Start of RECORDS SUPPLIED

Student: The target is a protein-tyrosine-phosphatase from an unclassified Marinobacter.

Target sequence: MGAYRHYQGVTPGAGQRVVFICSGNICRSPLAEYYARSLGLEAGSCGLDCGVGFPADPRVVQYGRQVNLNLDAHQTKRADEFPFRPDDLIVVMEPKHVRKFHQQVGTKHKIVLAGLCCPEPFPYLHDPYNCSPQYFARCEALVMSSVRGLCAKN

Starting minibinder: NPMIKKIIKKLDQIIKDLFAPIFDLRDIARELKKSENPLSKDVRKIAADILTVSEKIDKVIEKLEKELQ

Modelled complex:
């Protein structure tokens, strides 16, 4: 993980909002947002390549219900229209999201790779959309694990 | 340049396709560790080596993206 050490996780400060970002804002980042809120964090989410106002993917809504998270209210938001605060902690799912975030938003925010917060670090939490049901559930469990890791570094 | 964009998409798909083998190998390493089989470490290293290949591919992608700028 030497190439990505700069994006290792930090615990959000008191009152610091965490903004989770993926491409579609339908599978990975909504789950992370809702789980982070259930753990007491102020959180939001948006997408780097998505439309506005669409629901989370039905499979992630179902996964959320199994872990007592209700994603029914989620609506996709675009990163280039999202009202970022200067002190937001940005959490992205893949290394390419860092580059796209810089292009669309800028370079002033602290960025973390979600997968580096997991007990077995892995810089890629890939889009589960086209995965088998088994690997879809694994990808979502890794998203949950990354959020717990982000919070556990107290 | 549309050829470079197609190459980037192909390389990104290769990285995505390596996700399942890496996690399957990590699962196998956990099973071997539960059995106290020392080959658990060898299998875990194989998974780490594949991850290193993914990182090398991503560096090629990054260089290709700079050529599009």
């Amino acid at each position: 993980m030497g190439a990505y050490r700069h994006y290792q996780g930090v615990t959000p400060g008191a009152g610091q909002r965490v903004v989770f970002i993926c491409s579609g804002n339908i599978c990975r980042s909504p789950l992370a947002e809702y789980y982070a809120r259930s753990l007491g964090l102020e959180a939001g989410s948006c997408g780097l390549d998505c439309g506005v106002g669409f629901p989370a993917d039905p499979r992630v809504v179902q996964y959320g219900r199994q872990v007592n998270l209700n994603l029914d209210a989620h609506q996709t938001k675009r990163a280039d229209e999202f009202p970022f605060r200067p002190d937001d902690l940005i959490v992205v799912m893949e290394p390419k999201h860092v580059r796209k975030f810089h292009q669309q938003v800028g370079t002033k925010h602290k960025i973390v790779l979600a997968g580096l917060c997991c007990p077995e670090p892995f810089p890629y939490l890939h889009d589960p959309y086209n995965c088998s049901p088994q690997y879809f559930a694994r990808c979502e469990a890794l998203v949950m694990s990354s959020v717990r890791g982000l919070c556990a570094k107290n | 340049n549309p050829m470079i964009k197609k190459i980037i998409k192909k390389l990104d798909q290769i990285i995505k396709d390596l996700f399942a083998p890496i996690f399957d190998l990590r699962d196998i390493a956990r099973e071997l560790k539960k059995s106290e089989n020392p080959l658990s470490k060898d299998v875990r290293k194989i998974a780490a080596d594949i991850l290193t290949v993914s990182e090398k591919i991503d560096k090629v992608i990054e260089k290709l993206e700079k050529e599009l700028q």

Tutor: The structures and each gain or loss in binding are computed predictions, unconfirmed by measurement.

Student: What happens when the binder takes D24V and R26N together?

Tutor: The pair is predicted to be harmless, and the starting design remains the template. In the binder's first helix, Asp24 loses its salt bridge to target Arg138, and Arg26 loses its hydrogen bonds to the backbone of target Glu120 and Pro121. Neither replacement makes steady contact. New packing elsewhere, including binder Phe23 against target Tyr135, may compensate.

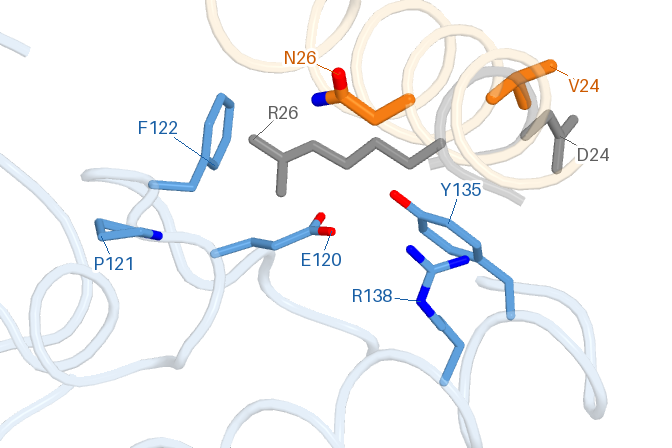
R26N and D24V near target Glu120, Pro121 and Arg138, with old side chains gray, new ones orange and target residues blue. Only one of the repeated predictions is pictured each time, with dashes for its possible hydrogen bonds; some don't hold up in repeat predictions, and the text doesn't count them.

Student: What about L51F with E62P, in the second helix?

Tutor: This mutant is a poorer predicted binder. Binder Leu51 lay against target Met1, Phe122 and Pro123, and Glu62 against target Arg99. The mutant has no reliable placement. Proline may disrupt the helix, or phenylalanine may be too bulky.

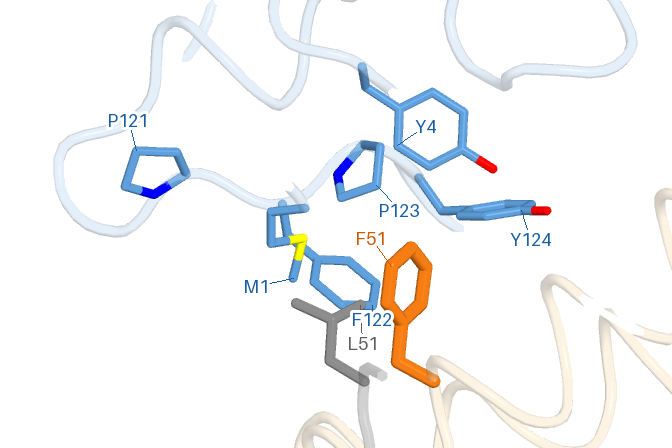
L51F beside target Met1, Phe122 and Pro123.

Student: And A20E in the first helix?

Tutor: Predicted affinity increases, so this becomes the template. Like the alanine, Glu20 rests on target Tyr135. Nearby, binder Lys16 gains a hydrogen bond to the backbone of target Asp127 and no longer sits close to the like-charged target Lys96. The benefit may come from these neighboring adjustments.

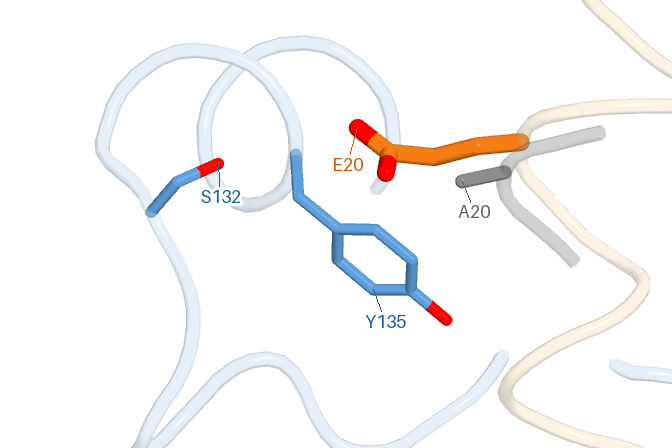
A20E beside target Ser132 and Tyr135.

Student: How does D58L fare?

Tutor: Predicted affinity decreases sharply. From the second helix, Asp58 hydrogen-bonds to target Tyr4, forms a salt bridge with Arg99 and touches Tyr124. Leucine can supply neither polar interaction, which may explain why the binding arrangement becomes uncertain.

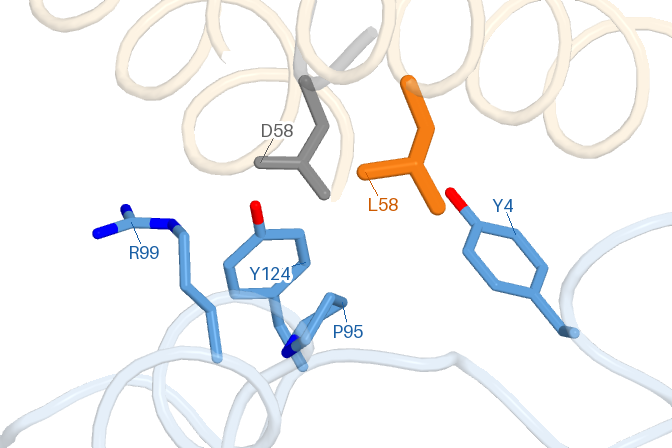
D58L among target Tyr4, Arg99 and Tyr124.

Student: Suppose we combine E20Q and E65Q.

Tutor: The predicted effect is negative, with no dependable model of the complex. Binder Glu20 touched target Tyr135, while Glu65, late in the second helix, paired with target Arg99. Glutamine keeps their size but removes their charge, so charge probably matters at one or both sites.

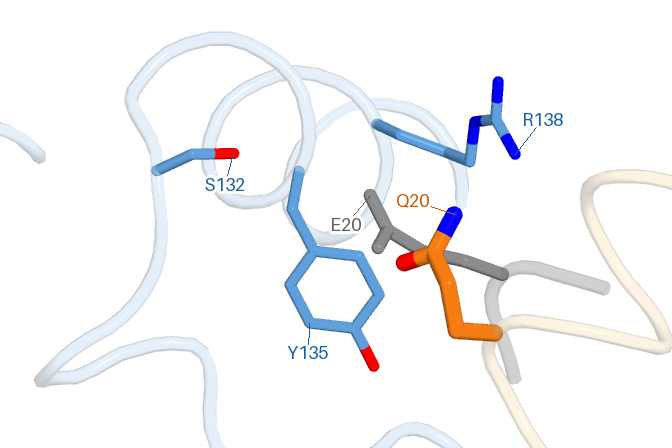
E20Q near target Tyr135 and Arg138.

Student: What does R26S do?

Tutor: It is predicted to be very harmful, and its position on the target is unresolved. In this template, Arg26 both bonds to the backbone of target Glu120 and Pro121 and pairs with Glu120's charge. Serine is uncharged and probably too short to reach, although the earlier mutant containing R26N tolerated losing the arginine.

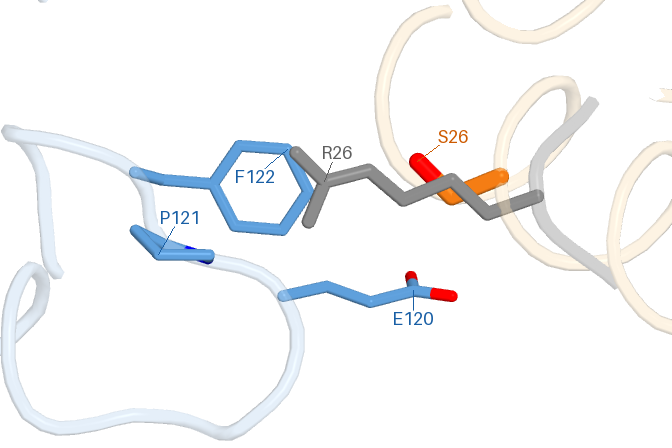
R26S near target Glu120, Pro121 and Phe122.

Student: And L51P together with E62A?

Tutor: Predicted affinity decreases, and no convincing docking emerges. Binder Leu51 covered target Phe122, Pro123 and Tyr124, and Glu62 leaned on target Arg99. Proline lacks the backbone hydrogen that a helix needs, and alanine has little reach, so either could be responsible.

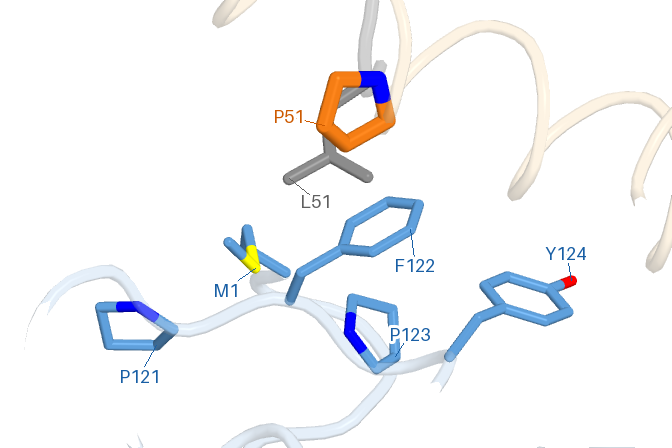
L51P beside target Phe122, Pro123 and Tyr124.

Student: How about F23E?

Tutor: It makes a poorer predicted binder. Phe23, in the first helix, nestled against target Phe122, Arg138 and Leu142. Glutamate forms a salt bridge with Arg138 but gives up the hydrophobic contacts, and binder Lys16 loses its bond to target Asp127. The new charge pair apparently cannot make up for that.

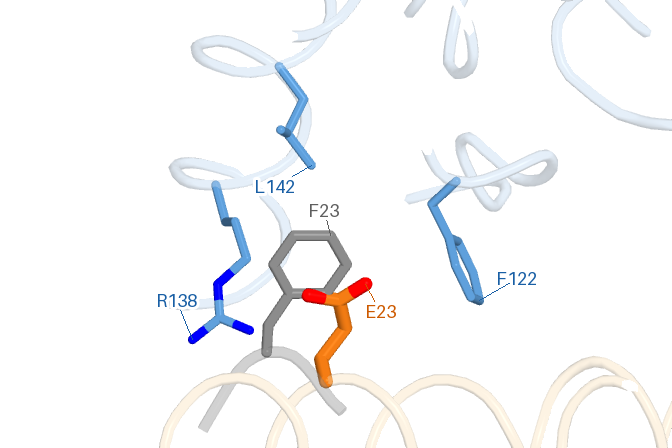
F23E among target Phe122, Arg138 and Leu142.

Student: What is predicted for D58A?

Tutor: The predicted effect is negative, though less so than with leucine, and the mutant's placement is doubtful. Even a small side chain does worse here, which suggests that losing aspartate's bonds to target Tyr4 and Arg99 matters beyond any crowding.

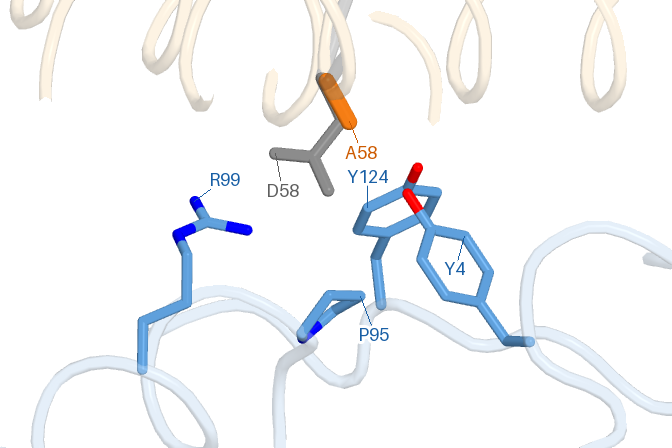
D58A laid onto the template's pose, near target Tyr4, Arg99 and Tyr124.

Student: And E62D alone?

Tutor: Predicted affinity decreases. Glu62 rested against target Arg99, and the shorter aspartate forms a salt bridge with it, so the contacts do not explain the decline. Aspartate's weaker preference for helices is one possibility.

End of RECORDS SUPPLIED

▶ **ABOUT THIS EXERCISE**: Return the records above exactly, without the pictures.

▶ **RESPONSE**:
Student: The target is a protein-tyrosine-phosphatase from an unclassified Marinobacter.

Target sequence: MGAYRHYQGVTPGAGQRVVFICSGNICRSPLAEYYARSLGLEAGSCGLDCGVGFPADPRVVQYGRQVNLNLDAHQTKRADEFPFRPDDLIVVMEPKHVRKFHQQVGTKHKIVLAGLCCPEPFPYLHDPYNCSPQYFARCEALVMSSVRGLCAKN

Starting minibinder: NPMIKKIIKKLDQIIKDLFAPIFDLRDIARELKKSENPLSKDVRKIAADILTVSEKIDKVIEKLEKELQ

Modelled complex:
């Protein structure tokens, strides 16, 4: 993980909002947002390549219900229209999201790779959309694990 | 340049396709560790080596993206 050490996780400060970002804002980042809120964090989410106002993917809504998270209210938001605060902690799912975030938003925010917060670090939490049901559930469990890791570094 | 964009998409798909083998190998390493089989470490290293290949591919992608700028 030497190439990505700069994006290792930090615990959000008191009152610091965490903004989770993926491409579609339908599978990975909504789950992370809702789980982070259930753990007491102020959180939001948006997408780097998505439309506005669409629901989370039905499979992630179902996964959320199994872990007592209700994603029914989620609506996709675009990163280039999202009202970022200067002190937001940005959490992205893949290394390419860092580059796209810089292009669309800028370079002033602290960025973390979600997968580096997991007990077995892995810089890629890939889009589960086209995965088998088994690997879809694994990808979502890794998203949950990354959020717990982000919070556990107290 | 549309050829470079197609190459980037192909390389990104290769990285995505390596996700399942890496996690399957990590699962196998956990099973071997539960059995106290020392080959658990060898299998875990194989998974780490594949991850290193993914990182090398991503560096090629990054260089290709700079050529599009």
């Amino acid at each position: 993980m030497g190439a990505y050490r700069h994006y290792q996780g930090v615990t959000p400060g008191a009152g610091q909002r965490v903004v989770f970002i993926c491409s579609g804002n339908i599978c990975r980042s909504p789950l992370a947002e809702y789980y982070a809120r259930s753990l007491g964090l102020e959180a939001g989410s948006c997408g780097l390549d998505c439309g506005v106002g669409f629901p989370a993917d039905p499979r992630v809504v179902q996964y959320g219900r199994q872990v007592n998270l209700n994603l029914d209210a989620h609506q996709t938001k675009r990163a280039d229209e999202f009202p970022f605060r200067p002190d937001d902690l940005i959490v992205v799912m893949e290394p390419k999201h860092v580059r796209k975030f810089h292009q669309q938003v800028g370079t002033k925010h602290k960025i973390v790779l979600a997968g580096l917060c997991c007990p077995e670090p892995f810089p890629y939490l890939h889009d589960p959309y086209n995965c088998s049901p088994q690997y879809f559930a694994r990808c979502e469990a890794l998203v949950m694990s990354s959020v717990r890791g982000l919070c556990a570094k107290n | 340049n549309p050829m470079i964009k197609k190459i980037i998409k192909k390389l990104d798909q290769i990285i995505k396709d390596l996700f399942a083998p890496i996690f399957d190998l990590r699962d196998i390493a956990r099973e071997l560790k539960k059995s106290e089989n020392p080959l658990s470490k060898d299998v875990r290293k194989i998974a780490a080596d594949i991850l290193t290949v993914s990182e090398k591919i991503d560096k090629v992608i990054e260089k290709l993206e700079k050529e599009l700028q």

Tutor: The structures and each gain or loss in binding are computed predictions, unconfirmed by measurement.

Student: What happens when the binder takes D24V and R26N together?

Tutor: The pair is predicted to be harmless, and the starting design remains the template. In the binder's first helix, Asp24 loses its salt bridge to target Arg138, and Arg26 loses its hydrogen bonds to the backbone of target Glu120 and Pro121. Neither replacement makes steady contact. New packing elsewhere, including binder Phe23 against target Tyr135, may compensate.

R26N and D24V near target Glu120, Pro121 and Arg138, with old side chains gray, new ones orange and target residues blue. Only one of the repeated predictions is pictured each time, with dashes for its possible hydrogen bonds; some don't hold up in repeat predictions, and the text doesn't count them.

Student: What about L51F with E62P, in the second helix?

Tutor: This mutant is a poorer predicted binder. Binder Leu51 lay against target Met1, Phe122 and Pro123, and Glu62 against target Arg99. The mutant has no reliable placement. Proline may disrupt the helix, or phenylalanine may be too bulky.

L51F beside target Met1, Phe122 and Pro123.

Student: And A20E in the first helix?

Tutor: Predicted affinity increases, so this becomes the template. Like the alanine, Glu20 rests on target Tyr135. Nearby, binder Lys16 gains a hydrogen bond to the backbone of target Asp127 and no longer sits close to the like-charged target Lys96. The benefit may come from these neighboring adjustments.

A20E beside target Ser132 and Tyr135.

Student: How does D58L fare?

Tutor: Predicted affinity decreases sharply. From the second helix, Asp58 hydrogen-bonds to target Tyr4, forms a salt bridge with Arg99 and touches Tyr124. Leucine can supply neither polar interaction, which may explain why the binding arrangement becomes uncertain.

D58L among target Tyr4, Arg99 and Tyr124.

Student: Suppose we combine E20Q and E65Q.

Tutor: The predicted effect is negative, with no dependable model of the complex. Binder Glu20 touched target Tyr135, while Glu65, late in the second helix, paired with target Arg99. Glutamine keeps their size but removes their charge, so charge probably matters at one or both sites.

E20Q near target Tyr135 and Arg138.

Student: What does R26S do?

Tutor: It is predicted to be very harmful, and its position on the target is unresolved. In this template, Arg26 both bonds to the backbone of target Glu120 and Pro121 and pairs with Glu120's charge. Serine is uncharged and probably too short to reach, although the earlier mutant containing R26N tolerated losing the arginine.

R26S near target Glu120, Pro121 and Phe122.

Student: And L51P together with E62A?

Tutor: Predicted affinity decreases, and no convincing docking emerges. Binder Leu51 covered target Phe122, Pro123 and Tyr124, and Glu62 leaned on target Arg99. Proline lacks the backbone hydrogen that a helix needs, and alanine has little reach, so either could be responsible.

L51P beside target Phe122, Pro123 and Tyr124.

Student: How about F23E?

Tutor: It makes a poorer predicted binder. Phe23, in the first helix, nestled against target Phe122, Arg138 and Leu142. Glutamate forms a salt bridge with Arg138 but gives up the hydrophobic contacts, and binder Lys16 loses its bond to target Asp127. The new charge pair apparently cannot make up for that.

F23E among target Phe122, Arg138 and Leu142.

Student: What is predicted for D58A?

Tutor: The predicted effect is negative, though less so than with leucine, and the mutant's placement is doubtful. Even a small side chain does worse here, which suggests that losing aspartate's bonds to target Tyr4 and Arg99 matters beyond any crowding.

D58A laid onto the template's pose, near target Tyr4, Arg99 and Tyr124.

Student: And E62D alone?

Tutor: Predicted affinity decreases. Glu62 rested against target Arg99, and the shorter aspartate forms a salt bridge with it, so the contacts do not explain the decline. Aspartate's weaker preference for helices is one possibility.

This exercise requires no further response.